Dataset records START

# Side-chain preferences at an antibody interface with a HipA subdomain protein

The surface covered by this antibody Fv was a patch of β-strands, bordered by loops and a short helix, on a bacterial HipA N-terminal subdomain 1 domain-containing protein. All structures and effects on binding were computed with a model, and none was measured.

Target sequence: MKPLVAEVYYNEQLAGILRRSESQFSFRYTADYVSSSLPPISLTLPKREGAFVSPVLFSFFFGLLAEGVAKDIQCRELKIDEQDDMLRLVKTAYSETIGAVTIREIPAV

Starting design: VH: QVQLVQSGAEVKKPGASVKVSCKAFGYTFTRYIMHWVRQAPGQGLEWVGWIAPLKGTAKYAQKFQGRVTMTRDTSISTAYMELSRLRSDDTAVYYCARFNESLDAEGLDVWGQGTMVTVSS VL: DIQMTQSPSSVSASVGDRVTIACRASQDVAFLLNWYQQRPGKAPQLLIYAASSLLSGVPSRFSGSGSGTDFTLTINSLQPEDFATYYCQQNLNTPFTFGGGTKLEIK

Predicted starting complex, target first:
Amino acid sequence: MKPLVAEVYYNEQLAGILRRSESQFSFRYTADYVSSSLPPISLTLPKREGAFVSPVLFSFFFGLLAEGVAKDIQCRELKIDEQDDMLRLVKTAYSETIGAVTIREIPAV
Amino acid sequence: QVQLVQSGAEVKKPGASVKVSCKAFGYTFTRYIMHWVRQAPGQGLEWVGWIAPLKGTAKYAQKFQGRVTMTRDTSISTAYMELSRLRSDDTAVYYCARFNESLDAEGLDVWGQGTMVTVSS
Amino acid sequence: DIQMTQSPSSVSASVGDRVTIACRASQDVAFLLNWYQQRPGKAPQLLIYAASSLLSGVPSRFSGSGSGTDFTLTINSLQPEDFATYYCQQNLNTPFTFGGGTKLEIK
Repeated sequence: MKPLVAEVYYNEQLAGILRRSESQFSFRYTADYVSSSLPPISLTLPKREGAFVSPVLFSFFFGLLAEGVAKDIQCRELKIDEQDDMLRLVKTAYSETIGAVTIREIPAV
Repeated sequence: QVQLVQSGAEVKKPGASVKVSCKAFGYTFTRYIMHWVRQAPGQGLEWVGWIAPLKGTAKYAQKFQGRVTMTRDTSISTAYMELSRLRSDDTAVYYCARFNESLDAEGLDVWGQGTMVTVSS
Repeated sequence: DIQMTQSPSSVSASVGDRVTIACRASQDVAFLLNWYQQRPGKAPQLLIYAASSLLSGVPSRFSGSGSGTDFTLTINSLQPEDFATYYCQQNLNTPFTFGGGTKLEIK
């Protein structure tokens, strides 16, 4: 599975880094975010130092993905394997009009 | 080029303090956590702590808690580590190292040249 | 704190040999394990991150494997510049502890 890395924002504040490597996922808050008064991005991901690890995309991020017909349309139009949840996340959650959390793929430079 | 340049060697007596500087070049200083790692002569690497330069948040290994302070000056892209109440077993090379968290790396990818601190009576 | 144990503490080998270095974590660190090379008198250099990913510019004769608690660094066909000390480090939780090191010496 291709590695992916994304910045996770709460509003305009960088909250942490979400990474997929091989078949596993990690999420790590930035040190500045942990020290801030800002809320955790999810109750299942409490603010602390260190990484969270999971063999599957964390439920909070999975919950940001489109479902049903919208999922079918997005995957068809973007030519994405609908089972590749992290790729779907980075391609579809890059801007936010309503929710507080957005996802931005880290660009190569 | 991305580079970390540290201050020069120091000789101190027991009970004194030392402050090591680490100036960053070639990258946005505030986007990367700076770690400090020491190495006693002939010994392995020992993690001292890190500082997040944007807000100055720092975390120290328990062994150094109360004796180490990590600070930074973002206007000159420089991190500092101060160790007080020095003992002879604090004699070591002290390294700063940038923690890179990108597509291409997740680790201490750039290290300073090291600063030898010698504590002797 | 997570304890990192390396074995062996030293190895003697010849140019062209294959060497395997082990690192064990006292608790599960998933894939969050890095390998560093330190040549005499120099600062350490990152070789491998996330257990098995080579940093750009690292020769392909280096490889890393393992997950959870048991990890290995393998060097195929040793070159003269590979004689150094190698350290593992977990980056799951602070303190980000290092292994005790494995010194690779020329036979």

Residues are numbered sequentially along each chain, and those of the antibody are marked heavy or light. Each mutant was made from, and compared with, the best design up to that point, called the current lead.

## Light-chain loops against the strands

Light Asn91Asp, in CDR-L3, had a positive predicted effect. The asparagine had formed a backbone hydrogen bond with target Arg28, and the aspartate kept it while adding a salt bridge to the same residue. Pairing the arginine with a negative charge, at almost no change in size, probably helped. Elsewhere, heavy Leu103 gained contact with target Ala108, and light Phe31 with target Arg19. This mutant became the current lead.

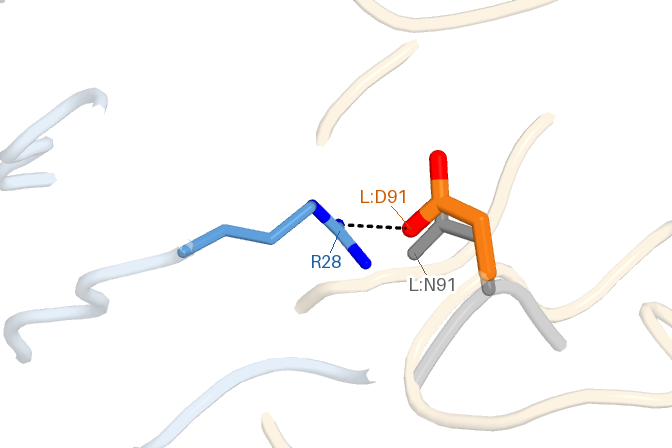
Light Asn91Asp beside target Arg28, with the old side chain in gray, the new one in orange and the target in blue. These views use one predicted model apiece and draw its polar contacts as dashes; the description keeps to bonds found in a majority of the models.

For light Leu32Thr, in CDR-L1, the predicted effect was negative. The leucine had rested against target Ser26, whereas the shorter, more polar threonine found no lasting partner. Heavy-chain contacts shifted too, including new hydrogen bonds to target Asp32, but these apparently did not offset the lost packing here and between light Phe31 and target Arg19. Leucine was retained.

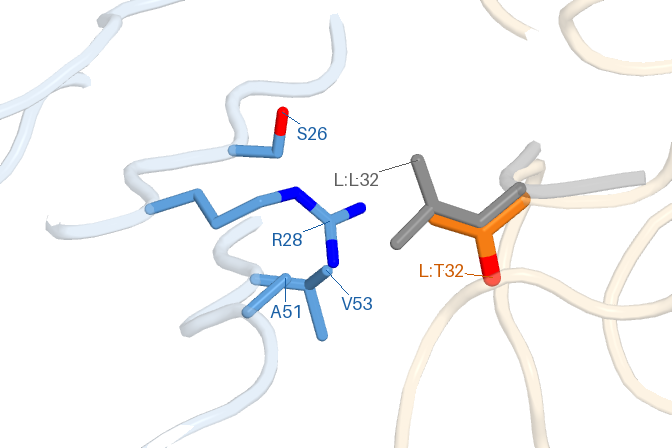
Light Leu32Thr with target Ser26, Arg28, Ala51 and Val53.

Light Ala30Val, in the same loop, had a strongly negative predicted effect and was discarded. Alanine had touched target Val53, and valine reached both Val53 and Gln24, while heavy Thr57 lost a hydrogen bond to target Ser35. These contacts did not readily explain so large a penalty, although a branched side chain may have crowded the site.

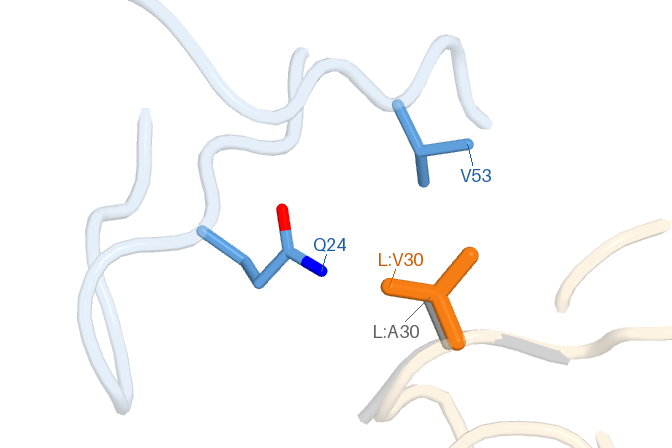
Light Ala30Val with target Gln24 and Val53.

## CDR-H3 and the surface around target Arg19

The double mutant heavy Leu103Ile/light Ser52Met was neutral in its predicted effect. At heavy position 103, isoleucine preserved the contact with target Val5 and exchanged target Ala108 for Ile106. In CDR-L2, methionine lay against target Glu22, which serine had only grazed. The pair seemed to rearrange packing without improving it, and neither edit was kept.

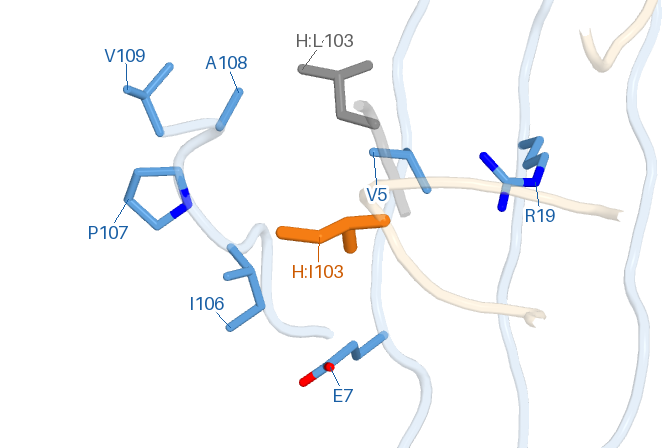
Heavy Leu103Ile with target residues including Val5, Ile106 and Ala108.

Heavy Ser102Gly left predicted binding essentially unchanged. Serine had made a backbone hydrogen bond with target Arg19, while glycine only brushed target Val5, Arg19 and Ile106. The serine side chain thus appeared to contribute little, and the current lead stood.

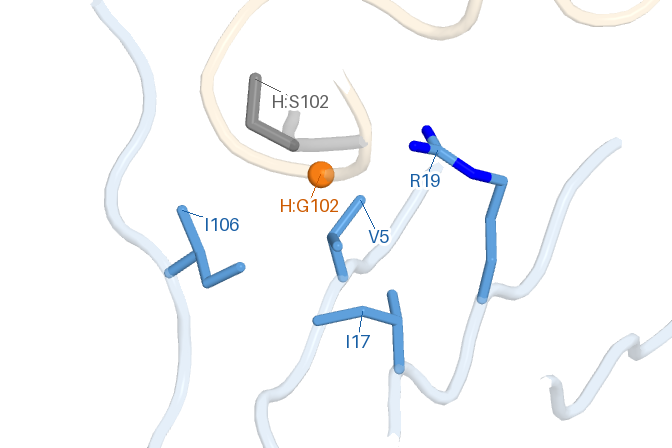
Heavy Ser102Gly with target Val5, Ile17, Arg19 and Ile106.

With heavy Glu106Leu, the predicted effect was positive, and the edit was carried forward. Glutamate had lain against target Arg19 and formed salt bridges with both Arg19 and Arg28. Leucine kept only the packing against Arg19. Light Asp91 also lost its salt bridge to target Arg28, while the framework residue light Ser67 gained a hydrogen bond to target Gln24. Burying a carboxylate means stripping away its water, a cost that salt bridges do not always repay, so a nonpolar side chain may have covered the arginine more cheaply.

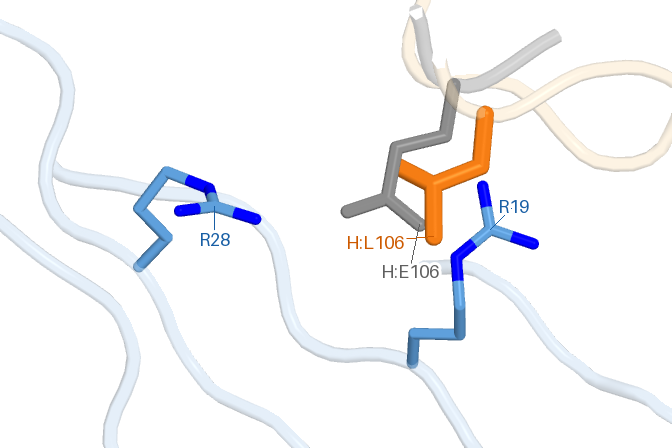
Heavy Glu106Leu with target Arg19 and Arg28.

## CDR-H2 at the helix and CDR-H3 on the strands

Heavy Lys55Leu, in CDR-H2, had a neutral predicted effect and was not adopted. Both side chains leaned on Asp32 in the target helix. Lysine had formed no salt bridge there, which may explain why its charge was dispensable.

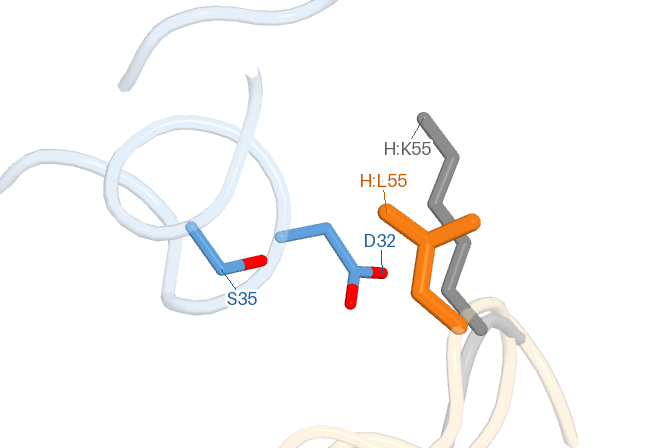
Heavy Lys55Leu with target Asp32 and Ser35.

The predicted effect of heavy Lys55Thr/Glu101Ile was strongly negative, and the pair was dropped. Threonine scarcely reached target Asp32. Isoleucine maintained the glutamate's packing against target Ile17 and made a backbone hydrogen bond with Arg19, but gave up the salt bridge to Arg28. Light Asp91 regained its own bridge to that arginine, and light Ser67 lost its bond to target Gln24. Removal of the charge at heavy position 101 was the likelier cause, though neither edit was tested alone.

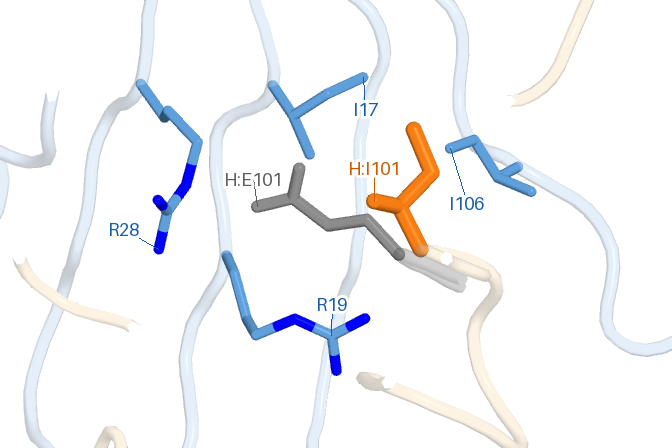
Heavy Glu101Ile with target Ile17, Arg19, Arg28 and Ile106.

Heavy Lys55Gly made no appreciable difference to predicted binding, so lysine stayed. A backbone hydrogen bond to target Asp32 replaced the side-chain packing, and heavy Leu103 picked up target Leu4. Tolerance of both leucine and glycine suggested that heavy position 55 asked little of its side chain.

Dataset records END

Copy each line above that contains the string "MKPLVAEVYYNEQLAGILRRSESQFSFRYTADYVSSSLPPISLTLPKREGAFVSPVLFSFFFGLLAEGVAKDIQCRELKIDEQDDMLRLVKTAYSETIGAVTIREIPAV".

Target sequence: MKPLVAEVYYNEQLAGILRRSESQFSFRYTADYVSSSLPPISLTLPKREGAFVSPVLFSFFFGLLAEGVAKDIQCRELKIDEQDDMLRLVKTAYSETIGAVTIREIPAV
Amino acid sequence: MKPLVAEVYYNEQLAGILRRSESQFSFRYTADYVSSSLPPISLTLPKREGAFVSPVLFSFFFGLLAEGVAKDIQCRELKIDEQDDMLRLVKTAYSETIGAVTIREIPAV
Repeated sequence: MKPLVAEVYYNEQLAGILRRSESQFSFRYTADYVSSSLPPISLTLPKREGAFVSPVLFSFFFGLLAEGVAKDIQCRELKIDEQDDMLRLVKTAYSETIGAVTIREIPAV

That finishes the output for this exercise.